#### Excerpted data
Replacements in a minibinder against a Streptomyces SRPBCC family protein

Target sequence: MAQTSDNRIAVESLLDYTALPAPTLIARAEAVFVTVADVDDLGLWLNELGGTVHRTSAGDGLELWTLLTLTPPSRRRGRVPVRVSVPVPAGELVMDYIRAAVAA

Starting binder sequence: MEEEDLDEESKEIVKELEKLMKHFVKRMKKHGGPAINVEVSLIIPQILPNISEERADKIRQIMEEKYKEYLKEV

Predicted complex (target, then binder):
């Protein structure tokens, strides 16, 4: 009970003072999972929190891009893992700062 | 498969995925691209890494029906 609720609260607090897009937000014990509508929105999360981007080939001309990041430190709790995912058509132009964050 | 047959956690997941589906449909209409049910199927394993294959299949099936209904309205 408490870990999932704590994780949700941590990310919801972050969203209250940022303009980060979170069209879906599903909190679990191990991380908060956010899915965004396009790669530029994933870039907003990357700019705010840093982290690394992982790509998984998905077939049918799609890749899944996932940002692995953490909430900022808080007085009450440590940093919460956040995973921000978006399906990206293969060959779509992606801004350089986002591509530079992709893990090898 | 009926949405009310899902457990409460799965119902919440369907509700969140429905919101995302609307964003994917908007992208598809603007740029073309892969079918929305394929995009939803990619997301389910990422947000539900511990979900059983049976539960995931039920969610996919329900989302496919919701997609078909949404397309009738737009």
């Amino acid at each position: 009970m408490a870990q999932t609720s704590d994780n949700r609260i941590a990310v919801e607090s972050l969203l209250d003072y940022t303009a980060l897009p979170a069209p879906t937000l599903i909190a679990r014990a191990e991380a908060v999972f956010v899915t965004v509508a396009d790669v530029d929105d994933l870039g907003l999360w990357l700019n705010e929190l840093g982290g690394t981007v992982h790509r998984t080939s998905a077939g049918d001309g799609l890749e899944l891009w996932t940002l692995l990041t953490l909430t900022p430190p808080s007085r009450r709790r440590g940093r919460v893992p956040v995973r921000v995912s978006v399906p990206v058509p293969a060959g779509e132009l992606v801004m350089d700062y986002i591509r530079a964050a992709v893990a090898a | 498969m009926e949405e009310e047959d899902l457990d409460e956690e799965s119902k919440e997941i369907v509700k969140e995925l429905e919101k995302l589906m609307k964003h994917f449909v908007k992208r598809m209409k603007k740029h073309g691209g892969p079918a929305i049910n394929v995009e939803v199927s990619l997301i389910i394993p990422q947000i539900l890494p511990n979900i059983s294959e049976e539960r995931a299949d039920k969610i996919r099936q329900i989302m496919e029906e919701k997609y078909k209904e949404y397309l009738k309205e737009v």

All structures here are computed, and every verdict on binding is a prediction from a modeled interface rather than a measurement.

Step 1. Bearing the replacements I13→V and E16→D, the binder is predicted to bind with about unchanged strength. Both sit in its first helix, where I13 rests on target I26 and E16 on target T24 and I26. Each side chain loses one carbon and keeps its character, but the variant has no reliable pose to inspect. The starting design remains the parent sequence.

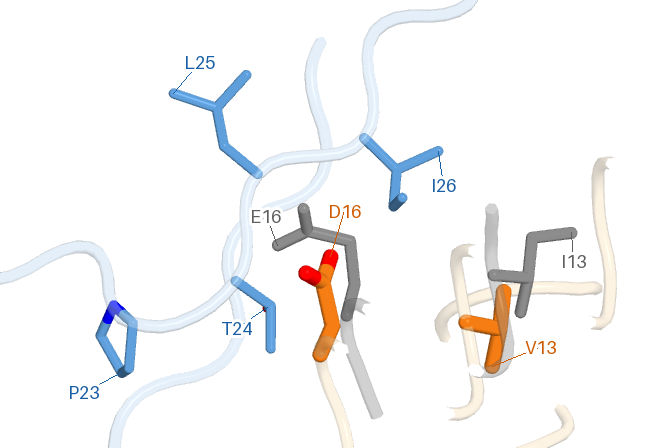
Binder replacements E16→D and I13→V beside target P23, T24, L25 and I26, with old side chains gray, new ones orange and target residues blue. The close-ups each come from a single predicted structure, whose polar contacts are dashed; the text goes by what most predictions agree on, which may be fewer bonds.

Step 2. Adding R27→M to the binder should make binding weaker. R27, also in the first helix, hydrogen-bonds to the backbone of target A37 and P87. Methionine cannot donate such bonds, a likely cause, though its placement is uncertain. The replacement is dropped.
########
#### Excerpted data
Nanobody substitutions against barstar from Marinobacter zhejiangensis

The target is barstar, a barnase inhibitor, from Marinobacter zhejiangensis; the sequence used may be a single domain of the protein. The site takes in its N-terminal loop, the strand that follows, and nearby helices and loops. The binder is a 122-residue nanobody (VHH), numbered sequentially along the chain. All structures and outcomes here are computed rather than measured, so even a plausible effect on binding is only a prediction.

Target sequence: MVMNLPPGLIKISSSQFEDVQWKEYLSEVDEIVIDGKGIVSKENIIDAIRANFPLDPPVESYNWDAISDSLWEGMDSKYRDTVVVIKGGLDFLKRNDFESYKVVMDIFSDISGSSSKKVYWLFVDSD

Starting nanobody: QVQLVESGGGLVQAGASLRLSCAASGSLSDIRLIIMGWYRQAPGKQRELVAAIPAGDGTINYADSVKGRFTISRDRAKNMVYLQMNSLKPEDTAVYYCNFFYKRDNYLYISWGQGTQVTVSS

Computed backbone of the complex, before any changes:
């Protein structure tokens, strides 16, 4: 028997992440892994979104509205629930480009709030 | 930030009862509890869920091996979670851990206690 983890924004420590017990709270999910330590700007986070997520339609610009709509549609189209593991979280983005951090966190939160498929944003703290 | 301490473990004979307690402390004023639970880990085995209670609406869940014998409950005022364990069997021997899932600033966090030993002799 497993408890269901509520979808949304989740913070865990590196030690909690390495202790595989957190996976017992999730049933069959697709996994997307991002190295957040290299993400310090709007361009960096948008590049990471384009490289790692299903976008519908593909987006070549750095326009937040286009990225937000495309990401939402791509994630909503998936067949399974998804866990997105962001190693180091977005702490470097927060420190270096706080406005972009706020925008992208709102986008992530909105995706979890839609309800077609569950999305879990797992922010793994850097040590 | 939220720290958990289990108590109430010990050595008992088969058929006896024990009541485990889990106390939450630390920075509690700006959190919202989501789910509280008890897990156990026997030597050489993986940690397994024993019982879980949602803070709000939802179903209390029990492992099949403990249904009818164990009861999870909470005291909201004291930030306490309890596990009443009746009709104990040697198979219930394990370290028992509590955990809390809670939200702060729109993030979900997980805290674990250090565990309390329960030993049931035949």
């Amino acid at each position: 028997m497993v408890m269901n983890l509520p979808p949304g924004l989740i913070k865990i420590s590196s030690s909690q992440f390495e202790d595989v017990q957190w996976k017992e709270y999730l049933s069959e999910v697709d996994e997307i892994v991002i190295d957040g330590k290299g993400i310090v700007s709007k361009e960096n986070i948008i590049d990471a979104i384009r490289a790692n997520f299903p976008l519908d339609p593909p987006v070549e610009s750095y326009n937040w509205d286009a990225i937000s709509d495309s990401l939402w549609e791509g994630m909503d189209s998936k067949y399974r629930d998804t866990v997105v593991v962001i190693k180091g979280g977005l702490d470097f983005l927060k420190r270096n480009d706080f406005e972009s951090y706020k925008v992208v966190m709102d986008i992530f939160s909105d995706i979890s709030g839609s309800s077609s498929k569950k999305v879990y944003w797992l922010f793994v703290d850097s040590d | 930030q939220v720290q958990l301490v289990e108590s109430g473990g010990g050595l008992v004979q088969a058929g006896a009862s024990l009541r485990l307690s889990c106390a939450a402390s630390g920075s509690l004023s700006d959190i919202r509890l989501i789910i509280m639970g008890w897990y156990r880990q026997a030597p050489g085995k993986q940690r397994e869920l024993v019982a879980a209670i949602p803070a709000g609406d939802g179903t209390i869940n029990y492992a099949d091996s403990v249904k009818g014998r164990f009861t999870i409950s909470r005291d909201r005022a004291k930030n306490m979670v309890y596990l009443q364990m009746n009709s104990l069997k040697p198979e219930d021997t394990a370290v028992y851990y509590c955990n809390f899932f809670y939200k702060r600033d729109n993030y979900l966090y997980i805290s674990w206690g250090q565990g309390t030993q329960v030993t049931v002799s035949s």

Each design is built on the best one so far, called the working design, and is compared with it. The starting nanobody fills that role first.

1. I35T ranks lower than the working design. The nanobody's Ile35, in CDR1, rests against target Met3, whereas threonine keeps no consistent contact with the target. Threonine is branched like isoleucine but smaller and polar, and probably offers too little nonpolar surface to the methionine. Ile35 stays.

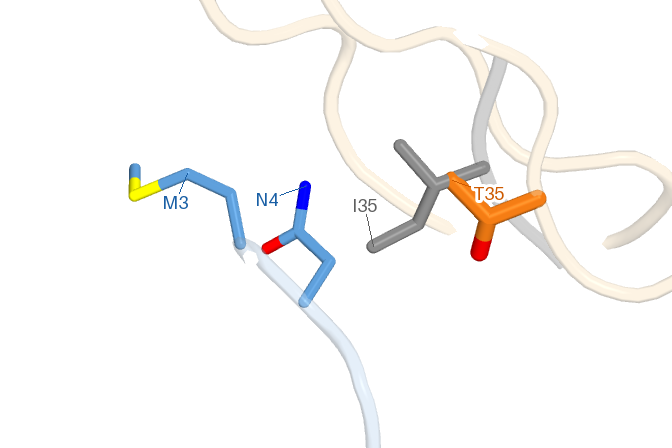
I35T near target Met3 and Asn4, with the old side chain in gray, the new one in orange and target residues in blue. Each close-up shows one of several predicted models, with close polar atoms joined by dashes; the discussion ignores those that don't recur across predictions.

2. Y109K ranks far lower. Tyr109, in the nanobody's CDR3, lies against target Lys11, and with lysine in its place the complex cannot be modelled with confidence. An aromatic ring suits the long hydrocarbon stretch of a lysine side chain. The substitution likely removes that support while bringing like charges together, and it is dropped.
########
Beginning with the line containing "Replacements in a" and ending with the line containing "Predicted complex (target, then", extract those lines exactly from the listing above, and only those.

▶ **Response to this exercise**:
Replacements in a minibinder against a Streptomyces SRPBCC family protein

Target sequence: MAQTSDNRIAVESLLDYTALPAPTLIARAEAVFVTVADVDDLGLWLNELGGTVHRTSAGDGLELWTLLTLTPPSRRRGRVPVRVSVPVPAGELVMDYIRAAVAA

Starting binder sequence: MEEEDLDEESKEIVKELEKLMKHFVKRMKKHGGPAINVEVSLIIPQILPNISEERADKIRQIMEEKYKEYLKEV

Predicted complex (target, then binder):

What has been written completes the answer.